Clinical data of 476 patients were tracked and recorded in detail. The gene polymorphisms of VKORC1 (rs9923231, rs9934438, rs7196161, and rs7294), CYP2C9 (rs1057910), CYP1A2 (rs2069514), GGCX (rs699664), and UGT1A1 (rs887829) were determined using Sanger sequencing. Multiple linear regressions were used to analyze the gene polymorphisms and the contribution of clinical data variables; the variables that caused multicollinearity were screened stepwise and excluded to establish an algorithm model for predicting the daily maintenance dose of warfarin. The ideal predicted percentage was used to test clinical effectiveness.
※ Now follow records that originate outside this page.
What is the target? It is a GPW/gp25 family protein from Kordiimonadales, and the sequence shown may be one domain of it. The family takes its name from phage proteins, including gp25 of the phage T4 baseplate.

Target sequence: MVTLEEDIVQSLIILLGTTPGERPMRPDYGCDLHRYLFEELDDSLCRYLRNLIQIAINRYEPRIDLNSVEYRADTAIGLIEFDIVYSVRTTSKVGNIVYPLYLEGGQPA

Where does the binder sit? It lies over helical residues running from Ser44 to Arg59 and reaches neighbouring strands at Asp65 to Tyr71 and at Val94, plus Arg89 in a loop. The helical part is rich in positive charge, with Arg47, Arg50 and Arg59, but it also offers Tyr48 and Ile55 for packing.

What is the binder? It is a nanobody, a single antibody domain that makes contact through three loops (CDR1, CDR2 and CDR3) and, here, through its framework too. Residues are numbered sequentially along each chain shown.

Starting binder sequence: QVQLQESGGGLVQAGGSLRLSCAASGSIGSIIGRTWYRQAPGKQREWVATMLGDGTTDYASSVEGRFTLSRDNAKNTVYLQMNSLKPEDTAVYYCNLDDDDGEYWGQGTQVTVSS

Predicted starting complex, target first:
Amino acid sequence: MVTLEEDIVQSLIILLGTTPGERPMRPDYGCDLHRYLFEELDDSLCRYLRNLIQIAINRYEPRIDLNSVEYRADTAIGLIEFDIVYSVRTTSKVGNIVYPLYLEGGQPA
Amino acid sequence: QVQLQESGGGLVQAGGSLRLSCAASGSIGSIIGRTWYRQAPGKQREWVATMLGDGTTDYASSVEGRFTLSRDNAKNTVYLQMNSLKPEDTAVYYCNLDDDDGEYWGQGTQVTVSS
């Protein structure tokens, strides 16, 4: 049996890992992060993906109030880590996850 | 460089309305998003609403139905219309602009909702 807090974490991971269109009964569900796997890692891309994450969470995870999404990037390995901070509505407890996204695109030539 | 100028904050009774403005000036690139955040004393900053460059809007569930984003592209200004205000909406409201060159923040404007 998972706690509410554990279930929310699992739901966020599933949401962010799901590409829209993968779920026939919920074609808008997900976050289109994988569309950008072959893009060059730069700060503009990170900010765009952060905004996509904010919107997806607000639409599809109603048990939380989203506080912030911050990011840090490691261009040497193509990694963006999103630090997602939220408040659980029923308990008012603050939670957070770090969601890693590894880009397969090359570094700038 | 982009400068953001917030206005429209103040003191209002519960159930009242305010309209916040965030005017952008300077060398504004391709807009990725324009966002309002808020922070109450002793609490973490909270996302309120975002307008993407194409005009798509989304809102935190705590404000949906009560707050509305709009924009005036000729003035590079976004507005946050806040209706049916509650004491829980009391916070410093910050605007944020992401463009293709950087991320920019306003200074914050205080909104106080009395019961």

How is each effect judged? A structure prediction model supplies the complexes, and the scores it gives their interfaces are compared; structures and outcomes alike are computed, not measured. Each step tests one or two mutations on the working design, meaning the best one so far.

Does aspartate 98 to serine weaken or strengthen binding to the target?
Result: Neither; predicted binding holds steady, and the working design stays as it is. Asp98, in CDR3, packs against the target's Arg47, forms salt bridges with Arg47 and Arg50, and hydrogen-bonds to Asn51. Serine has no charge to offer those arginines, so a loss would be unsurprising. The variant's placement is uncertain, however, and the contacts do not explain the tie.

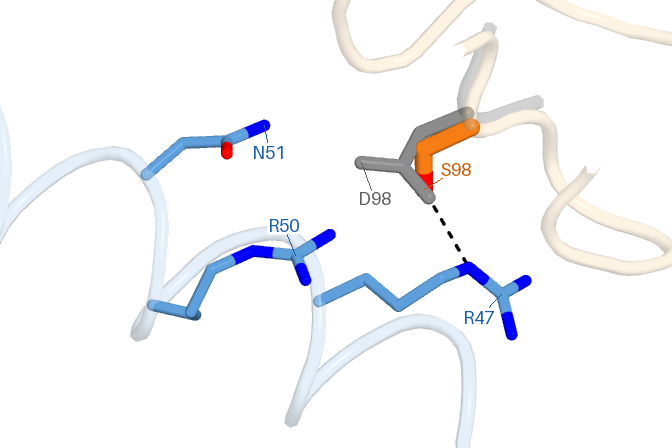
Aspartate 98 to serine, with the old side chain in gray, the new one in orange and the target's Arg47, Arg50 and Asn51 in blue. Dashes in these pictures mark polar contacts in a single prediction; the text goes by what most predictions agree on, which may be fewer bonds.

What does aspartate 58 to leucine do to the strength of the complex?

A total of 395 patients were included. Univariate linear regression analysis suggested that CYP1A2 (rs2069514) and UGT1A1 (rs887829) were not associated with the daily maintenance dose of warfarin. The new algorithm model established based on multiple linear regression was as follows: Y = 1.081 - 0.011 (age) + 1.532 (body surface area)-0.807 (rs9923231 AA) + 1.788 (rs9923231 GG) + 0.530 (rs1057910 AA)-1.061 (rs1057910 AG)-0.321 (rs699664 AA). The model accounted for 61.7% of individualized medication differences, with an ideal prediction percentage of 69%.
GGCX (rs699664) may be a potential predictor of warfarin dose, and our newly established model is expected to guide the individualized use of warfarin in clinical practice in southern China.
华法林是人工机械瓣膜置换术后最推荐的口服抗凝剂。然而,个体之间的治疗窗较窄以及安全性和有效性的差异使得剂量确定变得困难。可能会导致出血或血栓栓塞等不良事件。因此,迫切需要先进的算法来使用华法林。
结合临床和遗传变量,为中国南方接受人工机械瓣膜置换术的患者建立华法林剂量模型,并提高模型的准确性和理想预测百分比。
详细跟踪和记录了 476 名患者的临床数据。使用 Sanger 测序确定 VKORC1(rs9923231、rs9934438、rs7196161 和 rs7294)、CYP2C9(rs1057910)、CYP1A2(rs2069514)、GGCX(rs699664)和 UGT1A1(rs887829)的基因多态性。使用多元线性回归分析基因多态性和临床数据变量的贡献;逐步筛选出引起多重共线性的变量并将其排除在外,以建立预测华法林维持剂量的算法模型。使用理想预测百分比来测试临床效果。
共纳入 395 例患者。单因素线性回归分析提示 CYP1A2(rs2069514)和 UGT1A1(rs887829)与华法林的维持剂量无关。基于多元线性回归建立的新算法模型如下:Y=1.081-0.011(年龄)+1.532(体表面积)-0.807(rs9923231AA)+1.788(rs9923231GG)+0.530(rs1057910AA)-1.061(rs1057910AG)-0.321(rs699664AA)。该模型解释了 61.7%的个体化药物差异,理想预测百分比为 69%。
GGCX(rs699664)可能是华法林剂量的潜在预测因子,我们新建立的模型有望指导中国南方临床实践中华法林的个体化应用。